We decided to dress as Shakespeare characters–I was Titania–and my singers had a great time doing that! The MMS rehearsed after our concert cycle was over for this event. The ladies rehearsed the Finale of the Mendelssohn so we could surprise the audience by popping up–much like the Fairies we were portraying.

Everyone who attended, and even those participating, said it was a magical event. It was, and I think we even earned some money for the Symphony, the whole reason we were doing this. But I am beat!

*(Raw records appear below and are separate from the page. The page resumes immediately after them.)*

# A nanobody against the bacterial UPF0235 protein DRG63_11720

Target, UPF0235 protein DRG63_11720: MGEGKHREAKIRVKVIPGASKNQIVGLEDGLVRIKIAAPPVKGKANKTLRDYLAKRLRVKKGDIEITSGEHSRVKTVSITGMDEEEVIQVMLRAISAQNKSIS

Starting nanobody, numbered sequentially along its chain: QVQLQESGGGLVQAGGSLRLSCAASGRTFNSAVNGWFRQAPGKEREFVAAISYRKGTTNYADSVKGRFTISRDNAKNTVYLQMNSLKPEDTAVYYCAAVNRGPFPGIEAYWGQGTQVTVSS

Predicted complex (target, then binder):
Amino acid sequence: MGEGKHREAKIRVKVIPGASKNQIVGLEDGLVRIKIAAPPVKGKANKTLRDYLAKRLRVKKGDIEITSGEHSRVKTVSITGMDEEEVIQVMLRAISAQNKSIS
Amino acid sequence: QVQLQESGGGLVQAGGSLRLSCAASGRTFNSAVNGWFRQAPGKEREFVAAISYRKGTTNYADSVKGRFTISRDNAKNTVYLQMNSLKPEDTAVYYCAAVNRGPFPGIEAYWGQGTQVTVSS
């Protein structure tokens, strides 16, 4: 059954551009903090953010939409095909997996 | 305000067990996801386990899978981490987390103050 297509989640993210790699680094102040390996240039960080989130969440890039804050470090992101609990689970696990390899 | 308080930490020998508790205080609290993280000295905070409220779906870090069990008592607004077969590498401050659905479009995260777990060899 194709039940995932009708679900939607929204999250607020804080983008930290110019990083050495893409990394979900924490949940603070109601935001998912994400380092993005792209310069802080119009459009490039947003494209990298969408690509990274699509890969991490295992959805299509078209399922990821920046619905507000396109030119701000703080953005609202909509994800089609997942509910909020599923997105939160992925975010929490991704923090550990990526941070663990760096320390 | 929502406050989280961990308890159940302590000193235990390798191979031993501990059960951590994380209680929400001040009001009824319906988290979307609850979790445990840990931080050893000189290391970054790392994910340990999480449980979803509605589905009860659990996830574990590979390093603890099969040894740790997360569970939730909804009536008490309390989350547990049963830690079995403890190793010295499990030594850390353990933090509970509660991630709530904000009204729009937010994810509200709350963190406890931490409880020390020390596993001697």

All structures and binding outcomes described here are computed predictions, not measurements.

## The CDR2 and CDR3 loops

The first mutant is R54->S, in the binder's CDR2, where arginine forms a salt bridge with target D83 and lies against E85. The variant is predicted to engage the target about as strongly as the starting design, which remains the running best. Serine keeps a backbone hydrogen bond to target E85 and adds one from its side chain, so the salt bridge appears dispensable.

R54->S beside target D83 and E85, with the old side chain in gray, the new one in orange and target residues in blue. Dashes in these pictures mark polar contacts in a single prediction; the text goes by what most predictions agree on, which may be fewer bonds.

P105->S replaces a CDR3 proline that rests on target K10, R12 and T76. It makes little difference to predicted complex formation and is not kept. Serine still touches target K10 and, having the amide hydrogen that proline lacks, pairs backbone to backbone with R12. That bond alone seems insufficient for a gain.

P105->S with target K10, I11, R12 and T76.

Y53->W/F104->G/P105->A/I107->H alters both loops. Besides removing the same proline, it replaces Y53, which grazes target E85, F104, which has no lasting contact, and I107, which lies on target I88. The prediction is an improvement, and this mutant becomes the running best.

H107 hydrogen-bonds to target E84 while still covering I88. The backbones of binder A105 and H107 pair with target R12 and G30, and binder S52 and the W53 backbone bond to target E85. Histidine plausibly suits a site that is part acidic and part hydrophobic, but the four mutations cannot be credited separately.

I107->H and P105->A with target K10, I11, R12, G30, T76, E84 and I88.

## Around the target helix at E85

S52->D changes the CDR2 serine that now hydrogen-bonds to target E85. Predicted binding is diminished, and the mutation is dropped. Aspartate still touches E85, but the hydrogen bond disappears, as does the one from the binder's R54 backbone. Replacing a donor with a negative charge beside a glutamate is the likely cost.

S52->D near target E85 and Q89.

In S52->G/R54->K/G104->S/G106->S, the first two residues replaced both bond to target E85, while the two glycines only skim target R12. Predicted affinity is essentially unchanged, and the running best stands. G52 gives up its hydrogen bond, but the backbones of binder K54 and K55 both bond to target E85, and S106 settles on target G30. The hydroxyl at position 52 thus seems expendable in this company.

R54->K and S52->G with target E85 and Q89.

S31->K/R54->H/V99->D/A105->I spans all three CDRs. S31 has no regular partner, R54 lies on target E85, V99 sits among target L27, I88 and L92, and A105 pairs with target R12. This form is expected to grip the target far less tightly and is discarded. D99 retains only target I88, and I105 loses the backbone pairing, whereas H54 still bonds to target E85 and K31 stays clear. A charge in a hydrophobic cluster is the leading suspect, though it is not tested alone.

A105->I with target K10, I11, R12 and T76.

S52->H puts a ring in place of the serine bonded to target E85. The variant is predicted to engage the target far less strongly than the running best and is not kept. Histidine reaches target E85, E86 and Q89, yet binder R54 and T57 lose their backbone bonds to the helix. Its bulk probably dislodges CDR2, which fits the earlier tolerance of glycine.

Every part was planned out by me–much like a concert. And now that it is over, I have happy I did it. But in order for me to do something like this again, there will have to be jewelry involved!

“Keep On Singing”

I have a tchotchke hanging in my kitchen, next to my kitchen sink, so I may see it while I am doing dishes. In fact, it has hung next to all my kitchen sinks, in all my kitchens since I married. It’s a little banner from a greeting card store–women love these things, men do not–and, in a very stylized fashion it says “Keep on Singing”. It was given to me as “thank you” gift from Doreen Rao for helping her organize a choral library during a summer at the university I attended, and where she taught. It was a simple thing–to be thanked–and it meant a lot to the young choral director (I was no where NEAR a “conductor” at 19) I was at the time. I learned a lot from her and was her helper during her time at the university–I essentially took attendance, set up chairs, copied hand outs and did all sorts of errands that need to be done for any choral organization. But most of all, I learned how to treat people. She thanked you when you did something for her. She made everyone feel worthy, even if they sang wrong notes and made you feel like you could sing the right ones. We all wanted to please her because she treated us well. She was extremely fair in her doling out of solos and was funny, laughing at herself as well. She mentioned “Jimmy” (James Levine) and other notables like the friends they were to her and made you feel they, too, were just people.

That thank you gift has stayed in my kitchen for all these years because it reminds me who I am. I keep singing no matter what happens to me, to my life or career or family. I remember what she would shout in rehearsal when we weren’t sure–“couragio”–and we would sing out and sing loud even if we weren’t sure. Most often, we WERE correct and it just took a little bit of gumption and courage to forge through. Just like in life.